• Your objective:
From the line containing "Q: Round 4 puts" to the line containing "Q: Round 7 touches" in the entries below, reproduce every line exactly, ends included. Nothing else belongs in the copy, and no pictures.

• • • • •

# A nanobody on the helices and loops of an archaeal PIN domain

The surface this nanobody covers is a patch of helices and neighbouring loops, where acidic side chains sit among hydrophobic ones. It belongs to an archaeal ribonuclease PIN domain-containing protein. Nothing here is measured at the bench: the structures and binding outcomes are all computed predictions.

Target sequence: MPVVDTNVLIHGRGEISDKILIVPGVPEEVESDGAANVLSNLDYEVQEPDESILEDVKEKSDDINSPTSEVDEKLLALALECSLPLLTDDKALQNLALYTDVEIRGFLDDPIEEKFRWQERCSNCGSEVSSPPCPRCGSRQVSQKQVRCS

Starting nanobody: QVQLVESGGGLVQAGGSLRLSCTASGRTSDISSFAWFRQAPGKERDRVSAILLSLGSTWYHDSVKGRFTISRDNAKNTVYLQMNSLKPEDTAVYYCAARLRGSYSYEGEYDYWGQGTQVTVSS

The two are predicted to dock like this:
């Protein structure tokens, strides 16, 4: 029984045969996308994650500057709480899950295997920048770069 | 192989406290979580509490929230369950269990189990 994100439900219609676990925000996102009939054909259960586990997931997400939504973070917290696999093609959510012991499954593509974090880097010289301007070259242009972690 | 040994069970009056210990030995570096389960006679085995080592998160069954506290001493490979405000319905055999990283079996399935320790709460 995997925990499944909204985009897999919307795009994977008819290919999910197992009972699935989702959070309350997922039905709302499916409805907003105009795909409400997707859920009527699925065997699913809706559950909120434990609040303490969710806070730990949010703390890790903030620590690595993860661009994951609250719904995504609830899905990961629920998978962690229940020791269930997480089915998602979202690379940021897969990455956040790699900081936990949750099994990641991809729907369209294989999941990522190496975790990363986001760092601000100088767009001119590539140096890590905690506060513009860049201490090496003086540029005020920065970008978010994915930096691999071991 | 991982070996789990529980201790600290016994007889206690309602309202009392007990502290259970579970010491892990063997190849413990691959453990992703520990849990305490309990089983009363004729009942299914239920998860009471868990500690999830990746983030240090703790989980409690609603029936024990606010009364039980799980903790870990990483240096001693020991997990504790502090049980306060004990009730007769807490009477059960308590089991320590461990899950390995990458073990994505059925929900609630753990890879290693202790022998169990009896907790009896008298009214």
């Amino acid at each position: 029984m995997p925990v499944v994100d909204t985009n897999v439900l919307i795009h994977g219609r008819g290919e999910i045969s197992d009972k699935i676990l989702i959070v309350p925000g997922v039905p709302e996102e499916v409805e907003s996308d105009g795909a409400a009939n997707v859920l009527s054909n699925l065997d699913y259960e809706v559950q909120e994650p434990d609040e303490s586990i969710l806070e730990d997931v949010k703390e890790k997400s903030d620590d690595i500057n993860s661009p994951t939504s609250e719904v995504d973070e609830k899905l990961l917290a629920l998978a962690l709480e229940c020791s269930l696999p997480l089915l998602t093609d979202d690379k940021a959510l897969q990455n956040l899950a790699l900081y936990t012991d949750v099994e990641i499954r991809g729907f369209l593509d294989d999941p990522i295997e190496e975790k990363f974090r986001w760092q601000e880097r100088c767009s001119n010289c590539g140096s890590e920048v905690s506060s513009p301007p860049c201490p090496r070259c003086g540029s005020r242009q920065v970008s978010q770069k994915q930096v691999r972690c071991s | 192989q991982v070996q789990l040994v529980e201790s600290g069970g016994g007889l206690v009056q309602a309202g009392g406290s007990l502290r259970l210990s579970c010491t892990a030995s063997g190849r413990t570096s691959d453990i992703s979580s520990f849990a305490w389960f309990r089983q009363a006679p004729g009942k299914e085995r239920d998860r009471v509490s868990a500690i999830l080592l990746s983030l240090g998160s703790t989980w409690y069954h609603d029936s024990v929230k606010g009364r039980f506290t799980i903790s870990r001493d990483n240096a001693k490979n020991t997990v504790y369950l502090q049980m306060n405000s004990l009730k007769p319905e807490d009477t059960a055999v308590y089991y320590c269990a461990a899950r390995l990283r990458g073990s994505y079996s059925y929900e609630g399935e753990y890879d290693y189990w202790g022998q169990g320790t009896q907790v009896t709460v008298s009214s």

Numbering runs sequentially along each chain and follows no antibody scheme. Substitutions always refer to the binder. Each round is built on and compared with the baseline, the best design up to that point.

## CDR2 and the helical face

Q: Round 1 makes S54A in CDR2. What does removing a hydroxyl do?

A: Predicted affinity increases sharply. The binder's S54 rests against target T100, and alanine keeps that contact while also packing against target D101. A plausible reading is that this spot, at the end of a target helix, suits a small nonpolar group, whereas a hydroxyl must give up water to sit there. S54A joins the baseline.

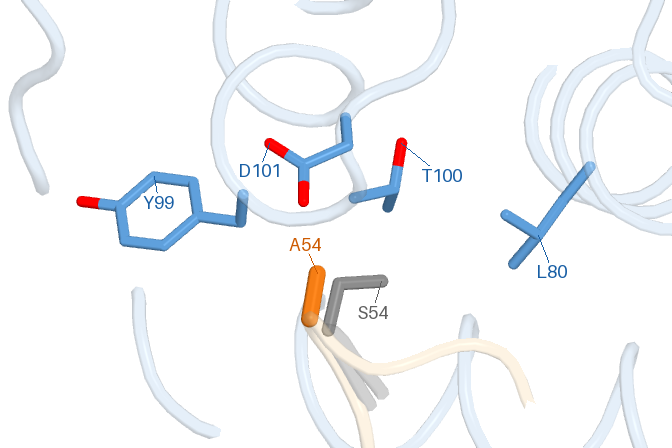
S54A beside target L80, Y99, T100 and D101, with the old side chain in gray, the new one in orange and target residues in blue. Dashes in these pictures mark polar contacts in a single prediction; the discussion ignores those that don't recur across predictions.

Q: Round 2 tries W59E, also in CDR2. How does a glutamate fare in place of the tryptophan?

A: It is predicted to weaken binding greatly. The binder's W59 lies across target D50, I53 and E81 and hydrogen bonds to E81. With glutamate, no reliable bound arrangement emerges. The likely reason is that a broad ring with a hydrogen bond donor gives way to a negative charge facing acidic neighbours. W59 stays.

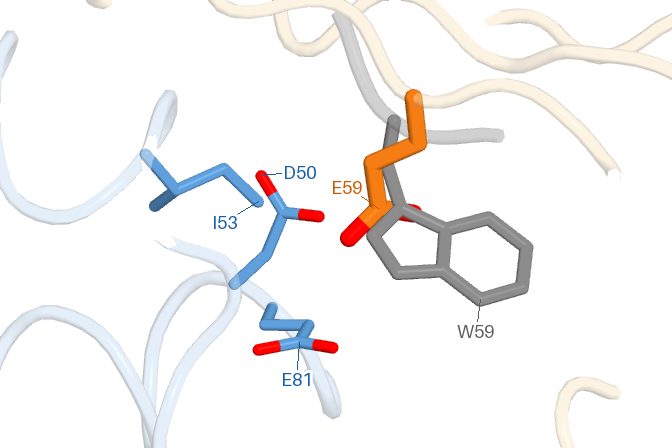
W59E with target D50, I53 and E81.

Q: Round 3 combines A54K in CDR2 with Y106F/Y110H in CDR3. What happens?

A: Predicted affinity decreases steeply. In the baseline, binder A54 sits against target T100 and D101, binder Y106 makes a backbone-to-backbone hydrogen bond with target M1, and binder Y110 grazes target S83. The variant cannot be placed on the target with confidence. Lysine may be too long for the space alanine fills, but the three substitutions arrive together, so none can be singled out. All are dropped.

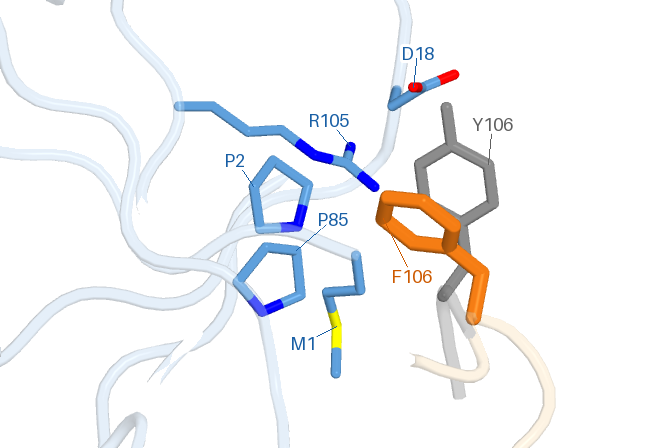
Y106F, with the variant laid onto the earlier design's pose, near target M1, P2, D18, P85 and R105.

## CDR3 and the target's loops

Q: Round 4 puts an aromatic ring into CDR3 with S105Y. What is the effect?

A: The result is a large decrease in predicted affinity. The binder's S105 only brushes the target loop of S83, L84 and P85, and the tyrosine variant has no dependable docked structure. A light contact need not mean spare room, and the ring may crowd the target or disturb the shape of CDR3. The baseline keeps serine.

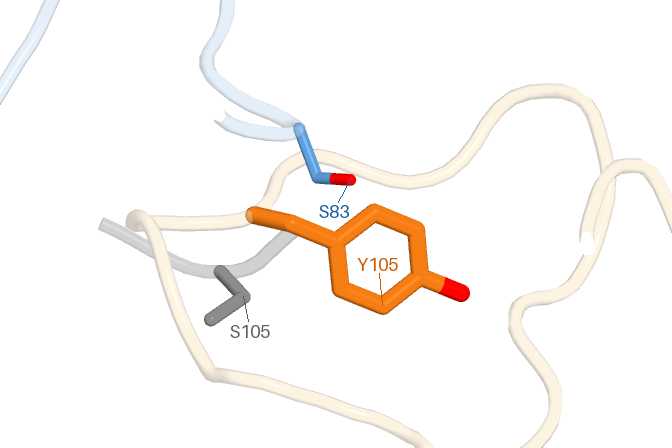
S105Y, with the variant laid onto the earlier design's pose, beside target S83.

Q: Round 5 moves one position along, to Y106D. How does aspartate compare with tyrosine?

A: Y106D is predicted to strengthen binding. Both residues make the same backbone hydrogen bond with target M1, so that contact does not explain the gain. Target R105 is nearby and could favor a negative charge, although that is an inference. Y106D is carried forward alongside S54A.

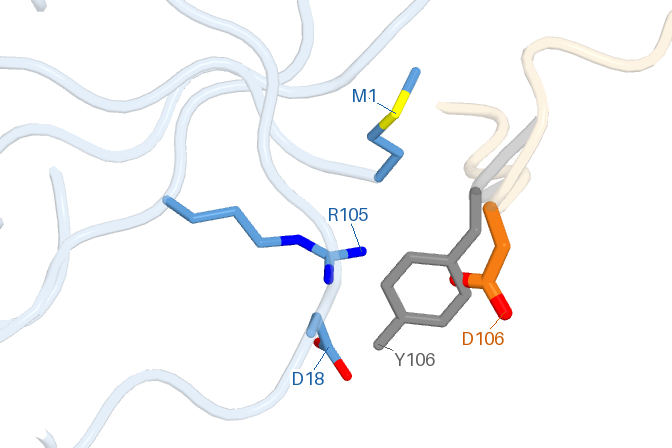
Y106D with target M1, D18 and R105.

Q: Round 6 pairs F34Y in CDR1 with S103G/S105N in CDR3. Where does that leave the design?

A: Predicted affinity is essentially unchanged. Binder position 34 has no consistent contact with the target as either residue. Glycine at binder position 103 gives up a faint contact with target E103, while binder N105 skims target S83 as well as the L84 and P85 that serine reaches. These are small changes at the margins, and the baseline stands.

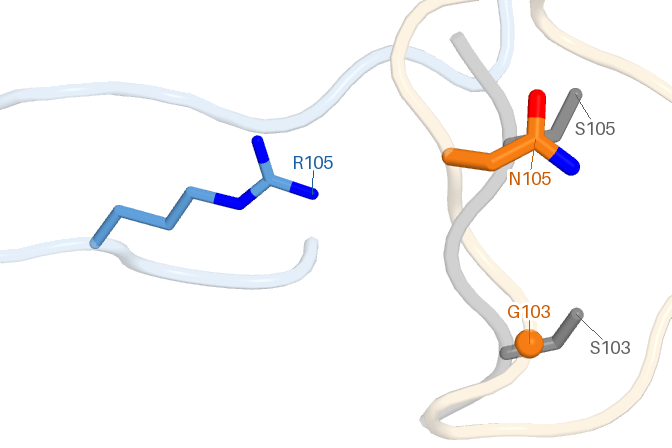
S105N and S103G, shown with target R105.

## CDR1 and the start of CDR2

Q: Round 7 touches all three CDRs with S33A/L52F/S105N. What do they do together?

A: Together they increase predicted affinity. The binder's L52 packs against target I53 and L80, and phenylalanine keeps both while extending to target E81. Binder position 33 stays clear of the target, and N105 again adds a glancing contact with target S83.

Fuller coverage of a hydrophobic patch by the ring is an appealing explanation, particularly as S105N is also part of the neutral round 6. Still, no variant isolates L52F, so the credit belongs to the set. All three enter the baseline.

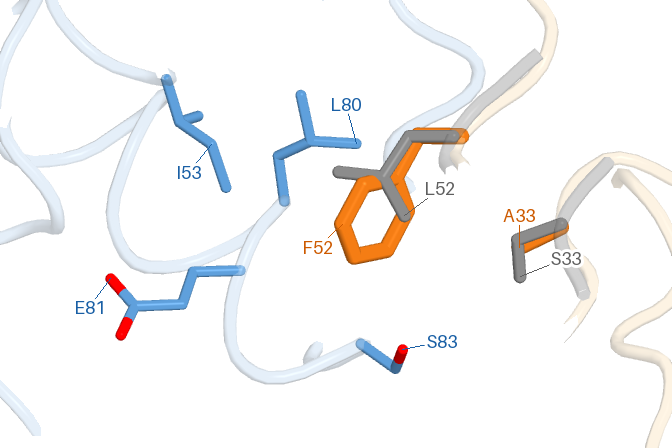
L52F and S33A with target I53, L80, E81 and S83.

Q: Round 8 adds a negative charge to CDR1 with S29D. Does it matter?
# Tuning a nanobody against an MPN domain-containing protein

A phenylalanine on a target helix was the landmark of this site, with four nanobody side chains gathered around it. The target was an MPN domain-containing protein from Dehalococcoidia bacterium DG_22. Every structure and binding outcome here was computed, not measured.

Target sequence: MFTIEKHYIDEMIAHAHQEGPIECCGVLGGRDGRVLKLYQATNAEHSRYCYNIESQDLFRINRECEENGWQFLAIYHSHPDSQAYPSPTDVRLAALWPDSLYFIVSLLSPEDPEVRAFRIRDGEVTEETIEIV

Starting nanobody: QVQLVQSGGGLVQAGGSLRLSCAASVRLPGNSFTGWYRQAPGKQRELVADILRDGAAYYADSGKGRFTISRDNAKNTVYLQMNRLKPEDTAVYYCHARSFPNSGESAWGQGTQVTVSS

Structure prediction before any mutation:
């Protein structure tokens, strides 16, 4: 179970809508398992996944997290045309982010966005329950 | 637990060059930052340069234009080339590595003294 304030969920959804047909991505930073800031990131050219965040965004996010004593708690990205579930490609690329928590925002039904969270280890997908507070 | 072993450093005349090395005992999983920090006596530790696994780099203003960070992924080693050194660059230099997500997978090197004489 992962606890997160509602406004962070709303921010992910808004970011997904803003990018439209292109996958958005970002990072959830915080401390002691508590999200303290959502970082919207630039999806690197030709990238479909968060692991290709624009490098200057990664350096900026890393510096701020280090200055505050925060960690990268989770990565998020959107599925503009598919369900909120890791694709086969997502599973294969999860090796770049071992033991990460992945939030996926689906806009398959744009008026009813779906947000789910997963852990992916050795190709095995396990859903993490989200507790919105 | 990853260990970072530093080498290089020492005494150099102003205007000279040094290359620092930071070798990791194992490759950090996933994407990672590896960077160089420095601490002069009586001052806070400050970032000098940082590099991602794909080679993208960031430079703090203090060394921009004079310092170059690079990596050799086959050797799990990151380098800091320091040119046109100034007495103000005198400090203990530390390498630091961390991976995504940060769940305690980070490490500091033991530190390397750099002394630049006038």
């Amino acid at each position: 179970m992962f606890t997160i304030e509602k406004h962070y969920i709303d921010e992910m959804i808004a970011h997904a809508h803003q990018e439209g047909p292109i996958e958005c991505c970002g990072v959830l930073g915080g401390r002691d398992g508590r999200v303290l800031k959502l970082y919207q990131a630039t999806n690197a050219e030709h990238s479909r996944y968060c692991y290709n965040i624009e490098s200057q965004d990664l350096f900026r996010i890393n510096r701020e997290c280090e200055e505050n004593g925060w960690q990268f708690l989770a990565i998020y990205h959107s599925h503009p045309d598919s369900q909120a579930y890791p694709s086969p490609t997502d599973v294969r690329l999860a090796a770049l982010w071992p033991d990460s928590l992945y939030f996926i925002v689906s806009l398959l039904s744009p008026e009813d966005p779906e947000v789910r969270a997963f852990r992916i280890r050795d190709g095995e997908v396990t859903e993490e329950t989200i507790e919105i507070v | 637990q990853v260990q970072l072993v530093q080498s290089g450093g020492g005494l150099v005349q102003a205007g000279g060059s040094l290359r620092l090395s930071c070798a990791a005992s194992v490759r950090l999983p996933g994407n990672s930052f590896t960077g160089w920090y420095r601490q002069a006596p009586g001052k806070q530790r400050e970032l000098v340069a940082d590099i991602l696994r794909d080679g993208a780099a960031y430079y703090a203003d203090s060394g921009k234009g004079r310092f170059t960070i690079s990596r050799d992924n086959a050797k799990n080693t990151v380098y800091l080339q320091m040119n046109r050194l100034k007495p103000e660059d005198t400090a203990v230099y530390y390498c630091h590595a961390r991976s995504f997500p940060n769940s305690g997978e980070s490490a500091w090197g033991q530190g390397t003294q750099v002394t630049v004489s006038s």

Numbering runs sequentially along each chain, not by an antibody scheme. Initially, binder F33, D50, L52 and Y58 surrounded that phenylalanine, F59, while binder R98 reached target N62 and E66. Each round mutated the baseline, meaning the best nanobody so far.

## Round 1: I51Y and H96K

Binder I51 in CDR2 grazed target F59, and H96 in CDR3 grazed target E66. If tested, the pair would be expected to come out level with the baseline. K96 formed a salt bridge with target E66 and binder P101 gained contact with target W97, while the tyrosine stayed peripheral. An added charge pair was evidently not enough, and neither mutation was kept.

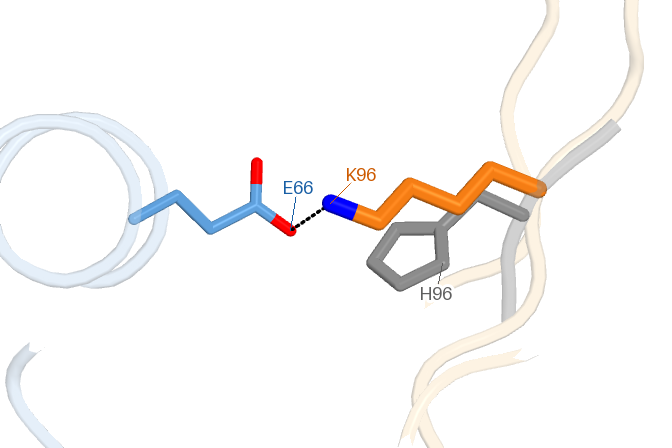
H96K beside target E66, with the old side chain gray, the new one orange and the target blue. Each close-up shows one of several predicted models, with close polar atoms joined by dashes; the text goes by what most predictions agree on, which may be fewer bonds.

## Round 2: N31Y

• • • • •

• Result of the exercise:
Q: Round 4 puts an aromatic ring into CDR3 with S105Y. What is the effect?

A: The result is a large decrease in predicted affinity. The binder's S105 only brushes the target loop of S83, L84 and P85, and the tyrosine variant has no dependable docked structure. A light contact need not mean spare room, and the ring may crowd the target or disturb the shape of CDR3. The baseline keeps serine.

S105Y, with the variant laid onto the earlier design's pose, beside target S83.

Q: Round 5 moves one position along, to Y106D. How does aspartate compare with tyrosine?

A: Y106D is predicted to strengthen binding. Both residues make the same backbone hydrogen bond with target M1, so that contact does not explain the gain. Target R105 is nearby and could favor a negative charge, although that is an inference. Y106D is carried forward alongside S54A.

Y106D with target M1, D18 and R105.

Q: Round 6 pairs F34Y in CDR1 with S103G/S105N in CDR3. Where does that leave the design?

A: Predicted affinity is essentially unchanged. Binder position 34 has no consistent contact with the target as either residue. Glycine at binder position 103 gives up a faint contact with target E103, while binder N105 skims target S83 as well as the L84 and P85 that serine reaches. These are small changes at the margins, and the baseline stands.

S105N and S103G, shown with target R105.

## CDR1 and the start of CDR2

Q: Round 7 touches all three CDRs with S33A/L52F/S105N. What do they do together?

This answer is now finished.